> **Work to complete**:
Only lines that contain the word "text" are to be returned from the data below.
*** Data excerpts Section Begins ***
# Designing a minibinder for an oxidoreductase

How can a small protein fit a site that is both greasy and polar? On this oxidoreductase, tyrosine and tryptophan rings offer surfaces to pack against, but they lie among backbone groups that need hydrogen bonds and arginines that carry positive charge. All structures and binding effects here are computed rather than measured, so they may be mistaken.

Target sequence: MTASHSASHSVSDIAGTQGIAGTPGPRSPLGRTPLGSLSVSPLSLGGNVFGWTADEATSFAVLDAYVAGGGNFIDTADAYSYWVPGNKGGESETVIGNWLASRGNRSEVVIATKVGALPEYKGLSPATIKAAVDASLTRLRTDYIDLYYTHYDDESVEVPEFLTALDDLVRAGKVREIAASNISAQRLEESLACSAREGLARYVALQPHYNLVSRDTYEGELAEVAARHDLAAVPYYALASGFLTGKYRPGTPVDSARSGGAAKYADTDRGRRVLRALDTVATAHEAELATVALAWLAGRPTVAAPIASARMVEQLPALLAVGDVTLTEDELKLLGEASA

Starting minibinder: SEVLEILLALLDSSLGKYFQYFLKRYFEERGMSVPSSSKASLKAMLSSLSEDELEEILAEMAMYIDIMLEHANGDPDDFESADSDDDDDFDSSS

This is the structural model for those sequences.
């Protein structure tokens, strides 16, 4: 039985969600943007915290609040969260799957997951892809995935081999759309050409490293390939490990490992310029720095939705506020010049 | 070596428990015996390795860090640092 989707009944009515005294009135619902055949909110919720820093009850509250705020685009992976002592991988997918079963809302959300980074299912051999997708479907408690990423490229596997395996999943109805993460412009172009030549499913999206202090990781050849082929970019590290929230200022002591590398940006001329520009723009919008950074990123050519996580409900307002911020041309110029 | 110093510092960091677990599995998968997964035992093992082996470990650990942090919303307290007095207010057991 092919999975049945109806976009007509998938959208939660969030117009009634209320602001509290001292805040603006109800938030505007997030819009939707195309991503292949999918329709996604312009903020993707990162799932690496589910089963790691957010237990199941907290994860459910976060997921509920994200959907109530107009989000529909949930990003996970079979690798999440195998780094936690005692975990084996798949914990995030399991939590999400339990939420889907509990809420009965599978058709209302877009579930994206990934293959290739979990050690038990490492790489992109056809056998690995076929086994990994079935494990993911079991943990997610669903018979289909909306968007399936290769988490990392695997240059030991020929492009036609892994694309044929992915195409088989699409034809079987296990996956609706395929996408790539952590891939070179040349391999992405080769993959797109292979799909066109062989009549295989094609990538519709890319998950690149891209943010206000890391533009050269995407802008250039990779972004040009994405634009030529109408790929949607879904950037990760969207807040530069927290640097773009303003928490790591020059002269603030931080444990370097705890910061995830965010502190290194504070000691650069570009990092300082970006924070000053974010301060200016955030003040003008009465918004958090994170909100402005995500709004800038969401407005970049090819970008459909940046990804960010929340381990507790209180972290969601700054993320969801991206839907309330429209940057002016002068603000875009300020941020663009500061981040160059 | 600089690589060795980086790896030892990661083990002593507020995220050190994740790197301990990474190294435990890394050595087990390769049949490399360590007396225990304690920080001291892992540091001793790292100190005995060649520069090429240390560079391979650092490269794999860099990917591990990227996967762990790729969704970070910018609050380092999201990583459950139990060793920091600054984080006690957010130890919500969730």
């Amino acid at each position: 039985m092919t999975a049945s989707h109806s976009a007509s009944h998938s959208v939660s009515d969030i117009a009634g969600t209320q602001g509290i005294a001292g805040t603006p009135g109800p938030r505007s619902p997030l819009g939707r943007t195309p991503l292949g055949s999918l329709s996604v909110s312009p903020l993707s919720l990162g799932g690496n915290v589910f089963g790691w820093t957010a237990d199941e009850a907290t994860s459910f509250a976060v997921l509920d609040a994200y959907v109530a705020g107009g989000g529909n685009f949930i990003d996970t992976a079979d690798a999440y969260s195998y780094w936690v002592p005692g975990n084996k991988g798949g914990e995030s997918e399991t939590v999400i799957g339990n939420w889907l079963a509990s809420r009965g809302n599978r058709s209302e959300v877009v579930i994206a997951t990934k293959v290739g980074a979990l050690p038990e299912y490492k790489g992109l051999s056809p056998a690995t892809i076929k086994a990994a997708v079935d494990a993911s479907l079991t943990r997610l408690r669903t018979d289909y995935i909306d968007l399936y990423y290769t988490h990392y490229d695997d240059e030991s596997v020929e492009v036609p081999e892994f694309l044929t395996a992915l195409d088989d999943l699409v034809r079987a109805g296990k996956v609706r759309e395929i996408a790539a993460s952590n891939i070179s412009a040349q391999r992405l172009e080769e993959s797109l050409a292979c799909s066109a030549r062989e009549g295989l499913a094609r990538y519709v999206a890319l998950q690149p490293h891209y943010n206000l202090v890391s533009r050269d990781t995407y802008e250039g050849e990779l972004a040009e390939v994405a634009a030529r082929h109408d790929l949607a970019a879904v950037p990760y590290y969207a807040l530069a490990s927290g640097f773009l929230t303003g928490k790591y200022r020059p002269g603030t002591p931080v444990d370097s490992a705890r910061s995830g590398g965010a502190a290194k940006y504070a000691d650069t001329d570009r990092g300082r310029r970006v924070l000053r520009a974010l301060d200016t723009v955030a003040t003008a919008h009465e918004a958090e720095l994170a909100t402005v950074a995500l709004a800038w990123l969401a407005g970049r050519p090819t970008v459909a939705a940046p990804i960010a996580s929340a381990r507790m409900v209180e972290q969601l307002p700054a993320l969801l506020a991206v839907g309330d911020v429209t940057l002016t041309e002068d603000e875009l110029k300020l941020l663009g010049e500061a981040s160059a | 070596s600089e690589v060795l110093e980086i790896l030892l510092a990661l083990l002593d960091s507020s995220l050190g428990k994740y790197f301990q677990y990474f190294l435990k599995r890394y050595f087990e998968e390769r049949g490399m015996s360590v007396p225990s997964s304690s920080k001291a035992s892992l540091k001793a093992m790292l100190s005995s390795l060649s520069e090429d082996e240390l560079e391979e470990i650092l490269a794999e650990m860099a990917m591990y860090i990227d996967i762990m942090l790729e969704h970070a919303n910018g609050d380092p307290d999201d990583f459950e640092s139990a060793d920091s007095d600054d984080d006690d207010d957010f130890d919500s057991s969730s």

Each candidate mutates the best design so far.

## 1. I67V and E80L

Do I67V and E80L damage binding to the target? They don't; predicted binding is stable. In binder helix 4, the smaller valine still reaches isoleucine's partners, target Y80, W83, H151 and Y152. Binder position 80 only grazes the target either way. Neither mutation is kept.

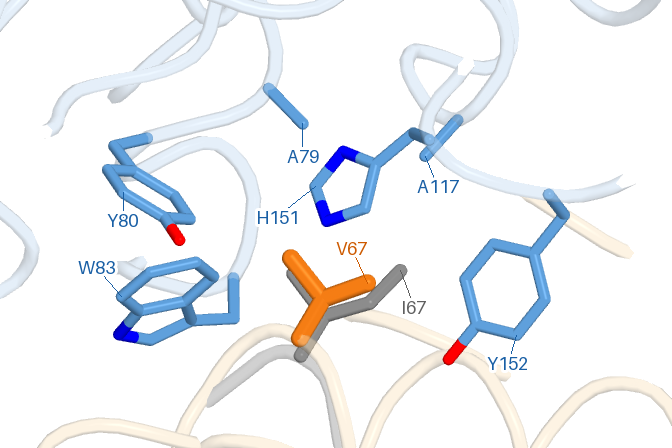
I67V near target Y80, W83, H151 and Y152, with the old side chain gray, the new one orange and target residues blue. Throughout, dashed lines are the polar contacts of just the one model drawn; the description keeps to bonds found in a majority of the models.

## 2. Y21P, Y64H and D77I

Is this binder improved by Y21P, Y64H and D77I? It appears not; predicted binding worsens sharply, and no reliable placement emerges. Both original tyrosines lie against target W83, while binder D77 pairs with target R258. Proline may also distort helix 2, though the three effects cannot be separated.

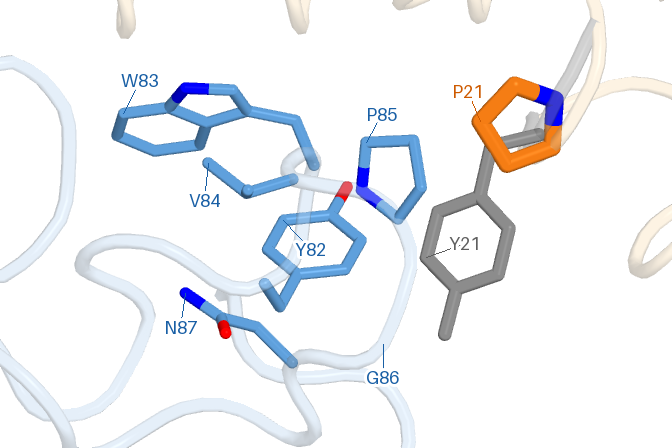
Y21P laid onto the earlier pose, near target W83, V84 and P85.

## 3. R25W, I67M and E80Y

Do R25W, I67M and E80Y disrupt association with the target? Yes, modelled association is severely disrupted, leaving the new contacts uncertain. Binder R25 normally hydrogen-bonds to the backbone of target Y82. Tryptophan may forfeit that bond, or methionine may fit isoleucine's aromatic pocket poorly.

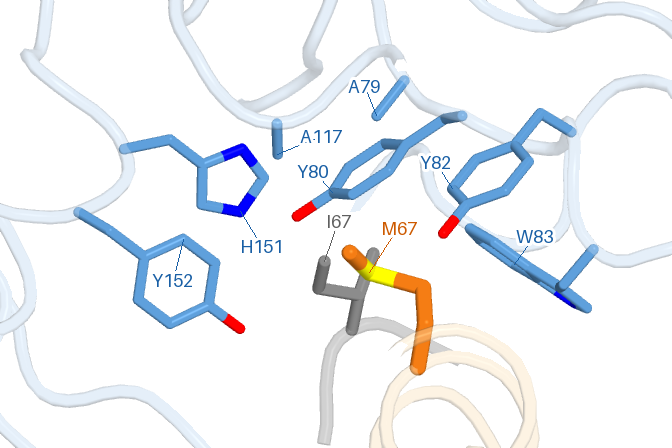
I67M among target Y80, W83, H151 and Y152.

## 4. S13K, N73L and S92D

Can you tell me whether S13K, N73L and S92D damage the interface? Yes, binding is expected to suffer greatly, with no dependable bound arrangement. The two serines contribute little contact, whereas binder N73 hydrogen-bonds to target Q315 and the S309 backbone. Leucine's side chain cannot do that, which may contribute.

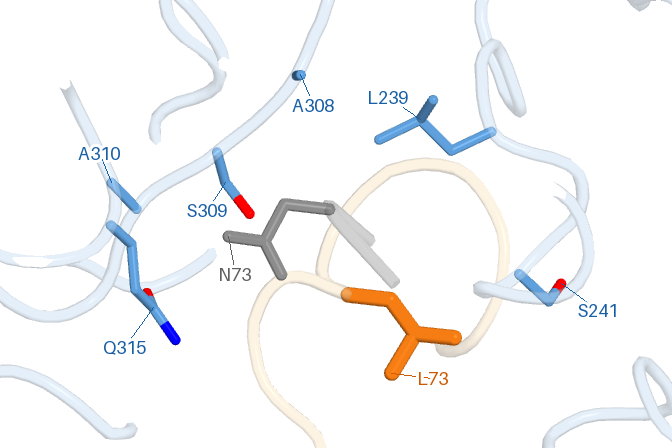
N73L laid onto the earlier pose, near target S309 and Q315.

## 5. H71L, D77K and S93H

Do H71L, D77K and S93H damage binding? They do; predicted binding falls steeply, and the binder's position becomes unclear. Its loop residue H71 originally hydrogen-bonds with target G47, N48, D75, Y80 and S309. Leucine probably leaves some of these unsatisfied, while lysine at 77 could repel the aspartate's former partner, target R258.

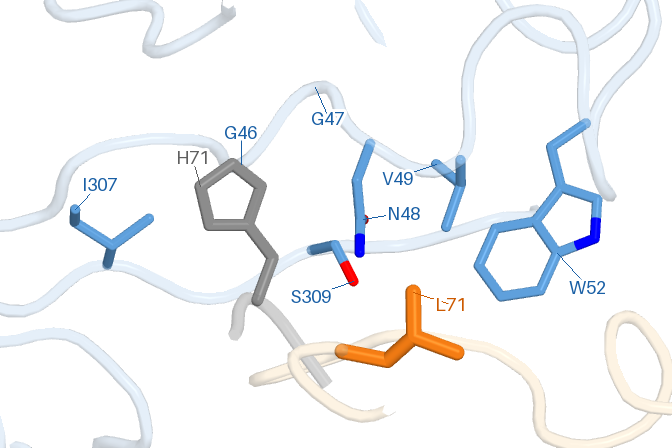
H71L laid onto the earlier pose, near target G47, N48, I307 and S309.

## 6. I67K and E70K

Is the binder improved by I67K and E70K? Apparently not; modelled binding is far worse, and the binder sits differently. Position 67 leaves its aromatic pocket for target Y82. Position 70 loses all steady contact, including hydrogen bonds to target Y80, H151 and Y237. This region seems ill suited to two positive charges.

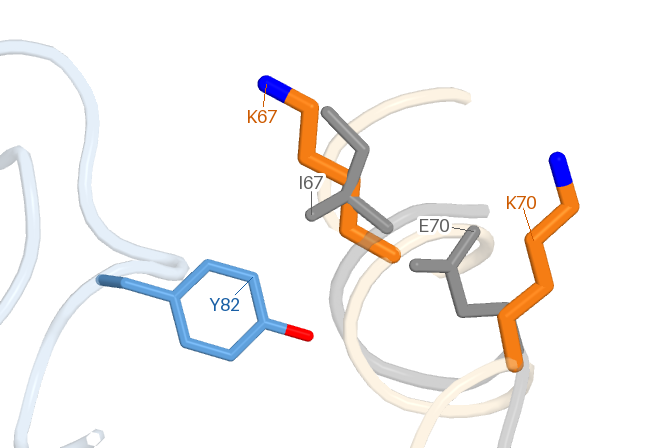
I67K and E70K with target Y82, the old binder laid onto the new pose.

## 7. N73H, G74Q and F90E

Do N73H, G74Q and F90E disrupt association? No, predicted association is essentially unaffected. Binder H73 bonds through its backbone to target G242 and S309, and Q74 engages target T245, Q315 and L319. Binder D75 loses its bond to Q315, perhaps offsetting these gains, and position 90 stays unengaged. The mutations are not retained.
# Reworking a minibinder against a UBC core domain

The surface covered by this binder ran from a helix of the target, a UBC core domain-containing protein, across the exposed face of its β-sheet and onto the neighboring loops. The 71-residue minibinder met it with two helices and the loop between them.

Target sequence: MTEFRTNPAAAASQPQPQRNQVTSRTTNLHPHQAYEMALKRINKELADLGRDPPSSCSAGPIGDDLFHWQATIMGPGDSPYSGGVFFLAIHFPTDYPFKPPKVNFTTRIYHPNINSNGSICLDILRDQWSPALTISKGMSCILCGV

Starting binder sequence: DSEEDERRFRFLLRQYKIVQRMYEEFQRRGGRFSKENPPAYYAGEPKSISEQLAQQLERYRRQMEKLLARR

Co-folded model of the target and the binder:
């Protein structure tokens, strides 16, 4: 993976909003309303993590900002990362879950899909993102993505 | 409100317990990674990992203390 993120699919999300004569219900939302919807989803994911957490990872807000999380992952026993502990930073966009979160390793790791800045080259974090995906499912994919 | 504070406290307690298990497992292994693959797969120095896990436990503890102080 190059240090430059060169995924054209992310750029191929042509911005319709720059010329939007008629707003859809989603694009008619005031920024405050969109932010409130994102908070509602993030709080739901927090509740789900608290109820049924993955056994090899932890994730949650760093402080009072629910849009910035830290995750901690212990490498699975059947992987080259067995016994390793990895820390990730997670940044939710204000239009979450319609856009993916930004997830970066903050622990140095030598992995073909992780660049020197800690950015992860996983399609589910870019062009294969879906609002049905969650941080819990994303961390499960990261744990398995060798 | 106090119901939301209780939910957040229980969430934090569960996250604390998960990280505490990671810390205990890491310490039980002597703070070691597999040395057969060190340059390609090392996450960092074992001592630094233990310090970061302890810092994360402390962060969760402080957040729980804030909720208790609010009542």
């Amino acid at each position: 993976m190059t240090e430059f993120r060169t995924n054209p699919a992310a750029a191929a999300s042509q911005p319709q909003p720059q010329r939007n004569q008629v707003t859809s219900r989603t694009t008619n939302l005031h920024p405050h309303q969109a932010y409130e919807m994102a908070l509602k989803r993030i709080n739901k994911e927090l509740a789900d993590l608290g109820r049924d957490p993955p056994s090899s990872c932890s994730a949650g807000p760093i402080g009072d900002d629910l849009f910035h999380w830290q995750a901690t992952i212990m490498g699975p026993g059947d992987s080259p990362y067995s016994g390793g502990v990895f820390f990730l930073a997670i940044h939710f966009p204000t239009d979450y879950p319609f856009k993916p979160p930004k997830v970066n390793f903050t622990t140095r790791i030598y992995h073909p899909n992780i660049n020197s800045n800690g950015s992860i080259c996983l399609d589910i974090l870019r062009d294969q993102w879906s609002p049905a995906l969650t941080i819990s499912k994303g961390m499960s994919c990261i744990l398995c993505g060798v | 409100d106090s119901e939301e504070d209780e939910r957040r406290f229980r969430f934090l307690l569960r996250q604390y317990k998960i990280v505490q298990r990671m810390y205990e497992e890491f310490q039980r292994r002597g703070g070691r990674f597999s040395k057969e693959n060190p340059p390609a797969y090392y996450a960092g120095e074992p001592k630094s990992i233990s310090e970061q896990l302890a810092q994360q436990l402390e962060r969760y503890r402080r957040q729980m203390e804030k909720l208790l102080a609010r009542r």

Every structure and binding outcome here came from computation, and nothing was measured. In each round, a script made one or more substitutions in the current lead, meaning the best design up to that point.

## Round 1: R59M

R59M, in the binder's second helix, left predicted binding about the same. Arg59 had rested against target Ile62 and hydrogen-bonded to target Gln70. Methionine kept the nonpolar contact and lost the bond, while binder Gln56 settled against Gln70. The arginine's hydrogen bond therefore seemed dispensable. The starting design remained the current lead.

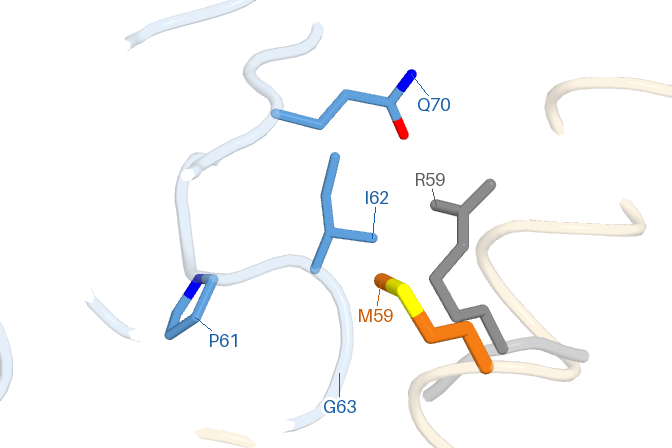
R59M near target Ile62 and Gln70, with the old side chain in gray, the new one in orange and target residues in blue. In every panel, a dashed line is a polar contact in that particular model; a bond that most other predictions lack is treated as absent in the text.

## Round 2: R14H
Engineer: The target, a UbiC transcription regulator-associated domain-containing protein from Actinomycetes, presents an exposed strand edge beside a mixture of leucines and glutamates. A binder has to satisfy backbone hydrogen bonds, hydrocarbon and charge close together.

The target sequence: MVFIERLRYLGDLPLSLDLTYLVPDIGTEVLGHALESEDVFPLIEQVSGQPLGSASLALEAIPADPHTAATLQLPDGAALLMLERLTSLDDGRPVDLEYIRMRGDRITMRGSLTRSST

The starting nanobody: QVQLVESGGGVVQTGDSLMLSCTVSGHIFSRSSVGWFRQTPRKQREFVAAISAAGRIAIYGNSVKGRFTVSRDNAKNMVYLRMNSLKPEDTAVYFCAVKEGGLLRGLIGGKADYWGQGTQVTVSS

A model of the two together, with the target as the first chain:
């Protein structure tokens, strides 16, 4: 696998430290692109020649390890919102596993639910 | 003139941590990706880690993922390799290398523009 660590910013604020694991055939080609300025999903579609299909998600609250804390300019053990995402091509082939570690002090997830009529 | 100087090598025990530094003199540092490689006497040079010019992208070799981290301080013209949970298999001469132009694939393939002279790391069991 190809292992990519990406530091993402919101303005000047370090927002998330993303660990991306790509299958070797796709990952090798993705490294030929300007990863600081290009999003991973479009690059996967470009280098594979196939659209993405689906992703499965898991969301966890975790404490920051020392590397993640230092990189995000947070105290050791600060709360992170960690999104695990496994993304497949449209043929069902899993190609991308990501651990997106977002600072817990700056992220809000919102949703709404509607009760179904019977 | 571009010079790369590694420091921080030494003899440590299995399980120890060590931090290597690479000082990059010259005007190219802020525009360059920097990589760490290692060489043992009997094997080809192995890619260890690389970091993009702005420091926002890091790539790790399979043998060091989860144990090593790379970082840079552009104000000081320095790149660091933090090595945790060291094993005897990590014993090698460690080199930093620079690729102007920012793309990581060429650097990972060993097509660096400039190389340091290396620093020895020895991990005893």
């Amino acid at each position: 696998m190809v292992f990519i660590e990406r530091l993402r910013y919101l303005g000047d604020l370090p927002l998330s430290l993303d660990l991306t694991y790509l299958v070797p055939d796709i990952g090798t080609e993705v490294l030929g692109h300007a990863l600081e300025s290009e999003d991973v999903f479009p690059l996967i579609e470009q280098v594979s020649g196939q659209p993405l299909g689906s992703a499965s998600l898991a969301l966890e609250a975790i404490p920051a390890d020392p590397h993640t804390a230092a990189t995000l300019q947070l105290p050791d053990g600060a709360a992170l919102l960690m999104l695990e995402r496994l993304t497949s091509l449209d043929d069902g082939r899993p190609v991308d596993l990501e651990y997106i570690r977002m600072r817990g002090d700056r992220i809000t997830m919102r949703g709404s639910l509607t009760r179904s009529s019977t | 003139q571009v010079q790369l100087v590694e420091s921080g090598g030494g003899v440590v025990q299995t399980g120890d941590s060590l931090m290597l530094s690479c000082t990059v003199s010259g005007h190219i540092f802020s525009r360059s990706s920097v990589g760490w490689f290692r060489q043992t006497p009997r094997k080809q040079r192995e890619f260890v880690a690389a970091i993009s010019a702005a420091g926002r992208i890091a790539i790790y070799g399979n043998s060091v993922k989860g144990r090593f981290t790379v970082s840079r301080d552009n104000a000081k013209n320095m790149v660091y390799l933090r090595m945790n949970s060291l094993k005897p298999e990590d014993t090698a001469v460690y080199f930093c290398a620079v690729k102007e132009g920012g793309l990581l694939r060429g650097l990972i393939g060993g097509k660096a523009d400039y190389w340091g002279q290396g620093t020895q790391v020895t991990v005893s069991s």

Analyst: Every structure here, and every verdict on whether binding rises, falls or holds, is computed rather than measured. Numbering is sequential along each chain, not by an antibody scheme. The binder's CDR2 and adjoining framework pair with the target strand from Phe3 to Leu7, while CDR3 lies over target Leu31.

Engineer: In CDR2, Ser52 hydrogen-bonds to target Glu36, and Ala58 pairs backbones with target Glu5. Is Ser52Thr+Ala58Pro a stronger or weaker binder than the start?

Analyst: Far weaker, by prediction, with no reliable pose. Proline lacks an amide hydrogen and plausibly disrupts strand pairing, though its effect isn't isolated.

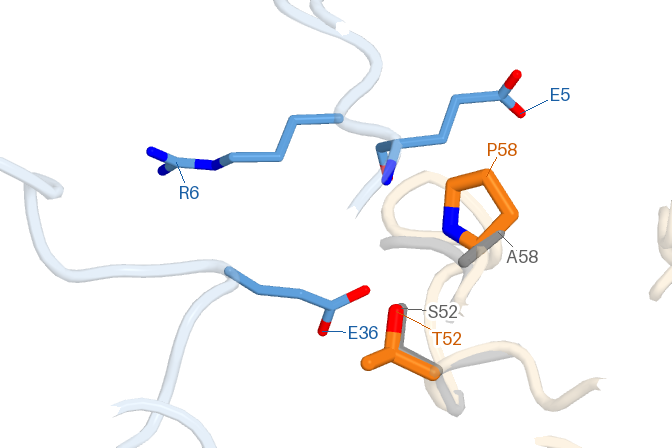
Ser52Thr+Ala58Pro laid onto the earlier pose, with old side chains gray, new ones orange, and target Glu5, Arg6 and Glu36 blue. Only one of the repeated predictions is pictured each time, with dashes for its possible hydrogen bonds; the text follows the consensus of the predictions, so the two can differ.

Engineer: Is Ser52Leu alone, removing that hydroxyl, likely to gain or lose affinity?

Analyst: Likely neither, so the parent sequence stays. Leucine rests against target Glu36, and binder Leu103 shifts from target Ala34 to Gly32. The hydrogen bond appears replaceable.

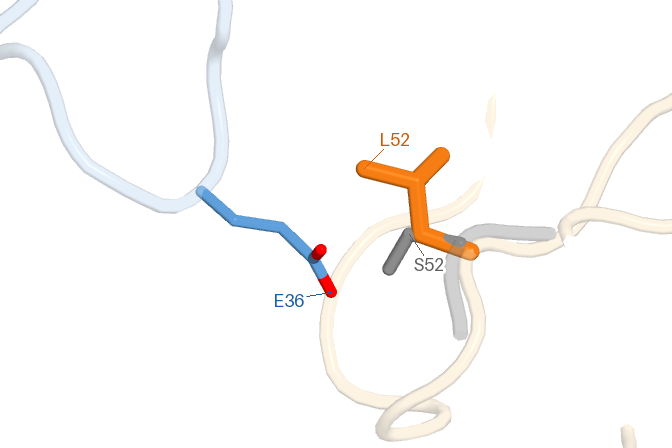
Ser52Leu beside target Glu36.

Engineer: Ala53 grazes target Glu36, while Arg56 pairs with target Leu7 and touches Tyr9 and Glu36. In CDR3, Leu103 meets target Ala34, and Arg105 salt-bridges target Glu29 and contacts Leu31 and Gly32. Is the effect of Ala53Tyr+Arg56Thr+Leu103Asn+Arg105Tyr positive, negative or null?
*** Data excerpts Section Ends ***
> **Task answer**:
R59M near target Ile62 and Gln70, with the old side chain in gray, the new one in orange and target residues in blue. In every panel, a dashed line is a polar contact in that particular model; a bond that most other predictions lack is treated as absent in the text.
Ser52Thr+Ala58Pro laid onto the earlier pose, with old side chains gray, new ones orange, and target Glu5, Arg6 and Glu36 blue. Only one of the repeated predictions is pictured each time, with dashes for its possible hydrogen bonds; the text follows the consensus of the predictions, so the two can differ.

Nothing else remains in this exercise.